Vamos calcular as matrizes de distância euclidiana, \(K\) e \(M\), para obter a solução do sistema de equações de Kriging : \[K^{-1}M = \lambda\]

onde os \(\lambda\) são os valores dos ponderadores das amostras, \(K\), \(M\) são as matrizes de distâncias estrutural.

Matriz de distâncias

# criar vetores coordenadas zs e zs0
xy = rbind(zs0[,1:2], dados[,1:2])

# matriz de distâncias
dij = as.matrix(dist(xy))

Matriz K

f_k = function( matd, c0, c1, a){
  
  # mat dist (zsi,zsj)
  dij_s = matd[-1,-1] 
  n = nrow(dij_s)
  
  # mod exponencial (zsi,zsj)
  gs = matrix(c0 + c1 * (1 - exp( - 3 * dij_s / a)),
              nrow = n); gs = round(gs,3)
  
  # matriz k (n+1 * n+1)
  k = rbind(gs, 1); k = cbind(k, 1)
  k [dim(k), dim(k)] = 0; k = round(k, 3)
  return(k)
}

Matriz M

f_m = function( matd, c0, c1, a){
  
  # mat dist (zs0,zs)
  dij_s0 = matd[-1,1] 
  n = nrow(matd)-1
  
  # mod exponencial (zs0,zs)
  gs0 = matrix(c0 + c1 * (1 - exp( - 3 * dij_s0 / a)),
               nrow = n); gs0 = round(gs0,3)
  
  # matriz m (n+1 * 1)
  m = c(gs0,1)
  m  = matrix(m, ncol = 1); m = round(m, 3)
  return(m)
}

Sistema de equações lineares

Calcular matrizes \(K\) e \(M\):

k = f_k (matd = dij, c0 = 0, c1 = 10, a = 15)
m = f_m (matd = dij, c0 = 0, c1 = 10, a = 15)

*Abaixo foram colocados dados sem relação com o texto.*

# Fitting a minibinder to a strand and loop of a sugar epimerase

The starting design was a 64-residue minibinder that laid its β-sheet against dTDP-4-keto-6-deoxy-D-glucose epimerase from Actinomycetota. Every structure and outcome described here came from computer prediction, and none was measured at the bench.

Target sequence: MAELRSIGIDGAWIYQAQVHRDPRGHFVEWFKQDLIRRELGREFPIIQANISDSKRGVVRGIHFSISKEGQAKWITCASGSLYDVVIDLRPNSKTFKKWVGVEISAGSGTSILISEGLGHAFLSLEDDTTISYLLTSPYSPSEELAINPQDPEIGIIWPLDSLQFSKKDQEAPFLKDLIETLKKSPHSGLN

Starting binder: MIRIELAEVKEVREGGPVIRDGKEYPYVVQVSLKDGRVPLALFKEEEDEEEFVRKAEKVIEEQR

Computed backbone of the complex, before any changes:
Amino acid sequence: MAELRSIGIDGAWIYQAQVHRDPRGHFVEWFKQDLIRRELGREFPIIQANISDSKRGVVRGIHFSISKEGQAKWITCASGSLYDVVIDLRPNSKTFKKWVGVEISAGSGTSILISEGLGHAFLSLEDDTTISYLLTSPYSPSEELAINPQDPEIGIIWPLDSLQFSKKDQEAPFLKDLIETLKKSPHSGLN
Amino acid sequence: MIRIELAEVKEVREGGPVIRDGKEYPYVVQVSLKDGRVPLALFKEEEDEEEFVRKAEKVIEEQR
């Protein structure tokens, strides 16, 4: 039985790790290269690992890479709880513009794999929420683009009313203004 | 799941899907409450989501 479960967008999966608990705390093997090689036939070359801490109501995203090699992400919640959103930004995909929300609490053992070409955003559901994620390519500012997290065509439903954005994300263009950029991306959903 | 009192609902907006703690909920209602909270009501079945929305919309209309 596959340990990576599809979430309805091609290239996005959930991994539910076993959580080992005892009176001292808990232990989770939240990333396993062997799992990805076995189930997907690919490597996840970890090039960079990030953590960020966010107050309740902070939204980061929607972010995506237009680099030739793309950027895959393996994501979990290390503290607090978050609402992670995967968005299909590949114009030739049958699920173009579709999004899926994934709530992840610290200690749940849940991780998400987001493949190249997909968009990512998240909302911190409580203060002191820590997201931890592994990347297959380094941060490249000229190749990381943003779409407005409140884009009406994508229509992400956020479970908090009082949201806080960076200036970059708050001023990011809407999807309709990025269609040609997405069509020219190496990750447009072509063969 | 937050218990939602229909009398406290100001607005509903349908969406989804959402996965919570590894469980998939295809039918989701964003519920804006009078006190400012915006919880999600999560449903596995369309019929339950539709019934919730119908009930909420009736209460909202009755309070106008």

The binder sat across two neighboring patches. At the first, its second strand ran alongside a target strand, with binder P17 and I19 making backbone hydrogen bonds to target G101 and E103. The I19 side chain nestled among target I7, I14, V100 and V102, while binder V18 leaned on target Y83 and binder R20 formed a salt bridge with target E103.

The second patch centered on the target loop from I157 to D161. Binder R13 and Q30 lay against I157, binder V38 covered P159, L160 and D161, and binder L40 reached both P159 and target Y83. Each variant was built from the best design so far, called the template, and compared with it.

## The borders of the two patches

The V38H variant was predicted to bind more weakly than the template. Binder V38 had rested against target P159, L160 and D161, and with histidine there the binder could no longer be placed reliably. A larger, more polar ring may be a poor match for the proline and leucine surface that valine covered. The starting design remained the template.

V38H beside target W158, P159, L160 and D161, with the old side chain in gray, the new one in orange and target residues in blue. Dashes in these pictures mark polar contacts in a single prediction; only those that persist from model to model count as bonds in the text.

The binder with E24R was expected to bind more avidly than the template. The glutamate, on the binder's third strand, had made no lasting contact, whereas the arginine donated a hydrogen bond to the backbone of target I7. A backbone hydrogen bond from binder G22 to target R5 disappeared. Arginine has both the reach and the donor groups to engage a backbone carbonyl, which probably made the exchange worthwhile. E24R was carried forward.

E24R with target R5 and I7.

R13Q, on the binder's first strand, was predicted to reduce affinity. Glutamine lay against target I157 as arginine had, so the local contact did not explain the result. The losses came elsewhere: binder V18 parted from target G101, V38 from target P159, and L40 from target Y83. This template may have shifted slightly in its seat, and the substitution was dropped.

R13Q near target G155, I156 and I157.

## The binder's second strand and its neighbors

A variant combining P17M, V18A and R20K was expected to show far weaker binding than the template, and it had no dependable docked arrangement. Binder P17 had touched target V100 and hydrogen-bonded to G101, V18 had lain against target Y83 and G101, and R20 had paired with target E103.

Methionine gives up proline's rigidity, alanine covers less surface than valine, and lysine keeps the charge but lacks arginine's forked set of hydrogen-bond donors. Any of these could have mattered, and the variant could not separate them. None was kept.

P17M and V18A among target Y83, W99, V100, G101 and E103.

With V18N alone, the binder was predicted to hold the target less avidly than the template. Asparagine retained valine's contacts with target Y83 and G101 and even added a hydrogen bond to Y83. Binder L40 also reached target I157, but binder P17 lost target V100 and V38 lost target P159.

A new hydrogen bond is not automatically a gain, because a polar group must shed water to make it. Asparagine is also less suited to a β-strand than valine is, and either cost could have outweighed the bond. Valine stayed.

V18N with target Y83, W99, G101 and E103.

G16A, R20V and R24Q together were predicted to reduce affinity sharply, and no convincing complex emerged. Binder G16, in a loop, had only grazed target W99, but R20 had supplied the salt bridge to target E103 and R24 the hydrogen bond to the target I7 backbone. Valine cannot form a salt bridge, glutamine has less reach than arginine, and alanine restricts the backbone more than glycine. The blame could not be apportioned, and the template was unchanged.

A solução do sistema de equações lineares de Kriging:

ik = solve(k)
w = ik %*% m

Ponderadores

O estimador impõe condição de não enviesamento:

# as.matrix(round(w[1:n],3), ncol = 1)
sum(w[1:n])
## [1] 1

mas não impõe que não haja ponderadores negativos (ou > 1):

w[w<0]
## [1] -0.002332029 -0.015113117 -0.006105471

Neste exercício há 3 ponderadores negativos.

O estimador linear de Kriging

# vetor n * 1 de lambdas
l = matrix(w[1:n], ncol = n)
# vetor n * 1 das amostras vizinhas
z = matrix(dados[,"zs"], nrow = n)
# produto escalar
v = l %*% z

A probabilidade de exceder o valor de corte é < 0:

round(v,3)
##        [,1]
## [1,] -0.019

Resultados no mapa

Id das amostras ( preto ), \(\lambda\) de valor positivo (verde) e negativo (vermelho), e probabilidade de excedência no nó (azul).

Conclusões

Uma amostra pode ter ponderador negativo quando outra amostra se encontra no seu caminho até ao nó (pontos colineares). Vimos neste exercício porquê e como pode influenciar negativamente os resultados.

Obviamente este problema não é exclusivo do Kriging normal da indicatriz, e pode ocorrer em qualquer variante do estimador de Kriging.

A solução mais simples consiste em “não mexer” nos ponderadores e substituir as probabilidades previstas por 0 (para probabilidades < 0) ou 1 (probabilidades > 1).